My first memory of "despair" was when my parents, brothers and I moved from California. I was only 7 or 8. I remember the night we said goodbye to my grandparents was the last night we were there. We had the fifth wheel and were staying in the driveway. I was balling my eyes out that night. But I can tell you I am so grateful for that pain. I still am sad for the missed times with family in California, but I am appreciative of EVERY moment I get with them now. I am grateful for the pain that took us out of a home that I knew for a few years and took us to Idaho, creating the AMAZING life that I have now.
I am sooo grateful for the pain of break ups with boyfriends (few that I had), and for the 2 "non-boyfriends" (different times of life) that I prayed about and cried over for years! (Don't judge... you all had at least one.)
Yadda, Yadda, Yadda, a hundred different situations in my life.
I am grateful that I NEEDED a job at the beginning of 2010, finally finding a 2-3 day a week babysitting job for 2 little kids.
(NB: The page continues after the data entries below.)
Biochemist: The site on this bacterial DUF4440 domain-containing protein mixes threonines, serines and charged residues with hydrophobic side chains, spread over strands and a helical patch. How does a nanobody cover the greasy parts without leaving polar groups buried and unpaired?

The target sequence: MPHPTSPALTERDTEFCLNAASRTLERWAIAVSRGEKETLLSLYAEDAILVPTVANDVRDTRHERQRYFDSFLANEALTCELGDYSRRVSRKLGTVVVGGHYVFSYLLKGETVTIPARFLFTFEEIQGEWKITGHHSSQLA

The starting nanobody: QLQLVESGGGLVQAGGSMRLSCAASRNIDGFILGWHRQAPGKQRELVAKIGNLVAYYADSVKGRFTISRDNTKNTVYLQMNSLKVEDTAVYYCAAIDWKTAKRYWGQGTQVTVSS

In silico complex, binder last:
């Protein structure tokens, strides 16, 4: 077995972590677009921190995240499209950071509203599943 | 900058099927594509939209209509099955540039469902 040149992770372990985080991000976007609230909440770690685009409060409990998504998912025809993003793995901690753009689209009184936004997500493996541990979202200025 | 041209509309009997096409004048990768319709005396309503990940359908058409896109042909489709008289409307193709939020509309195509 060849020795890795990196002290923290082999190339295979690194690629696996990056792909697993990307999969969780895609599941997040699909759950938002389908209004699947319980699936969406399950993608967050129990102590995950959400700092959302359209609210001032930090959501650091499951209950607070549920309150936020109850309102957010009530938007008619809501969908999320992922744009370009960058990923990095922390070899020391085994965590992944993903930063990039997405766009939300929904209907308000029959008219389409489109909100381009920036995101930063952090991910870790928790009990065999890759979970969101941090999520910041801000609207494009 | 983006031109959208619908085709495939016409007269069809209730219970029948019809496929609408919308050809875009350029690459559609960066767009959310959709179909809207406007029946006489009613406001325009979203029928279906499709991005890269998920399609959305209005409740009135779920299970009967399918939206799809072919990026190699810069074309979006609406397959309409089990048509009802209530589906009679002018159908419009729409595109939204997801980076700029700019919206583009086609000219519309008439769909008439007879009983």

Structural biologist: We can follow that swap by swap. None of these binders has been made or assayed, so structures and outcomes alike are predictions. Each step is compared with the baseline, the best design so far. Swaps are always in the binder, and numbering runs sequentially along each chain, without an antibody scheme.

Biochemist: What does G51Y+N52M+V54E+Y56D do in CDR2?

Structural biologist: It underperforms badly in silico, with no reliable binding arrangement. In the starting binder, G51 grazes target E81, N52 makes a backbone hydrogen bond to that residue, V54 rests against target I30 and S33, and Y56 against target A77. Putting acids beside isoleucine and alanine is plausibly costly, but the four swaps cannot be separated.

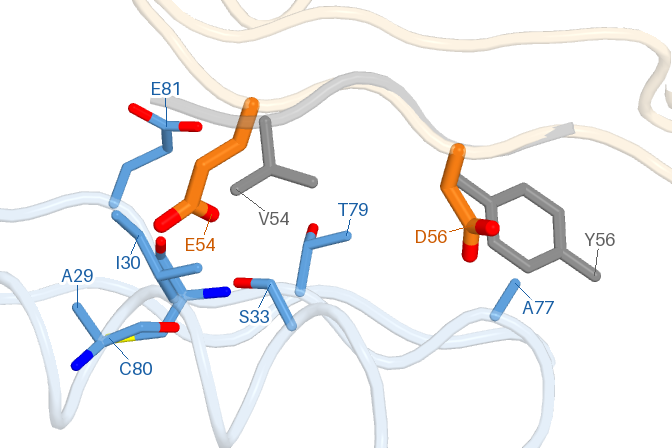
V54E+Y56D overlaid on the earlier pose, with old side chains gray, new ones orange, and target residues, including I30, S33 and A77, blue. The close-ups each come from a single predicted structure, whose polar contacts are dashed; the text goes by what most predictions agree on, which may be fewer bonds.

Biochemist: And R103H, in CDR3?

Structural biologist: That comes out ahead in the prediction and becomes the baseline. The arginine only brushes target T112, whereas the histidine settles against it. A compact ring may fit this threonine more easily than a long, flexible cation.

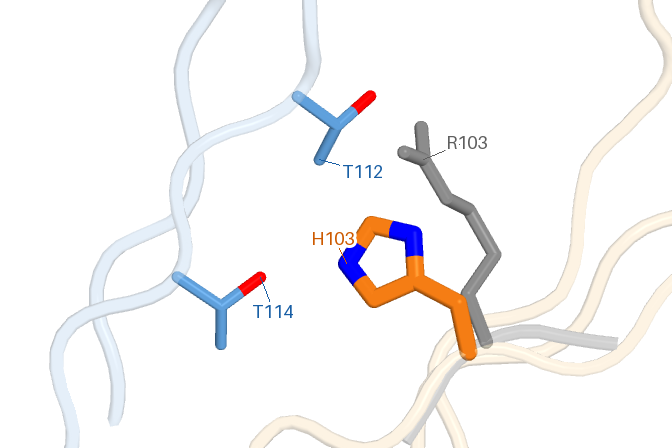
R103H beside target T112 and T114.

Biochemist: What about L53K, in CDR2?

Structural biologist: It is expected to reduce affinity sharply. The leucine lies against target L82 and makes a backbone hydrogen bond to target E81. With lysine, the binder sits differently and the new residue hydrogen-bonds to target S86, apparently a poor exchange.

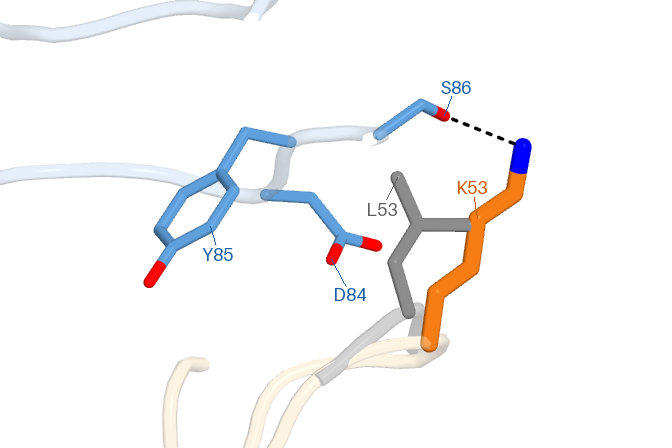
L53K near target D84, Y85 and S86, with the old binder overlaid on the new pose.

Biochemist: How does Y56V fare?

EASY-PEASY!
I am grateful that Brian "would not let me move" out of the apartment I wanted to move out of, as I met an amazing friend that has been such a solid support.
I am grateful for the stressful months of feeling like the surrogacy was never going to start.
I am grateful for the negative pregnancy test.
I am grateful for the realization this weekend that we could not do this financially in the amount of time that we have.
I am grateful for the 18 hours of pain after canceling the process for good (planning to revisit options when Brian got home and we could communicate within a 24 hour time frame).
I am grateful for the fear, stress, etc of telling a couple family members of our decision.
These are just the "BAD" things that I am grateful for! Haha! I will share the good stuff some other time, but I don't think I will ever be able to share everything.
Don't worry. That is not the end. Through my phone calls, we were presented with a long term option, that we were going to think/pray/talk about. (So grateful for that offer! <3 )
We were then presented with a more immediate option (not sure on the details of sharing this information yet, so I will fill you in if I am able to).
After giving Caryn approximately 24 hours, to grasp the shock and freedom :-) of no longer going through with this, I then became grateful for the STRESS and FEAR of having to ASK Caryn to be a surrogate. Yes, I know it has been the plan all along, but it "was over". She said "Yes"! ( "I said wow...she said when... I said how about right now..." Sorry. Brad Paisley was singing in my head as I typed that last sentence. Had to share with you. Lol).
SO... in the end, we are right back where we started when you read
Caryn's last post. However, I feel like it is a completely new process! There has been such a myriad of emotions, thoughts, and conversations since Monday. I feel rejuvenated and ready. I am reminded of the "village" that is with us through every step. I am more ready now then EVER for Brian and I to have a family.
Thank you all for your continued love, support, and prayers! Every one of you are so special to us.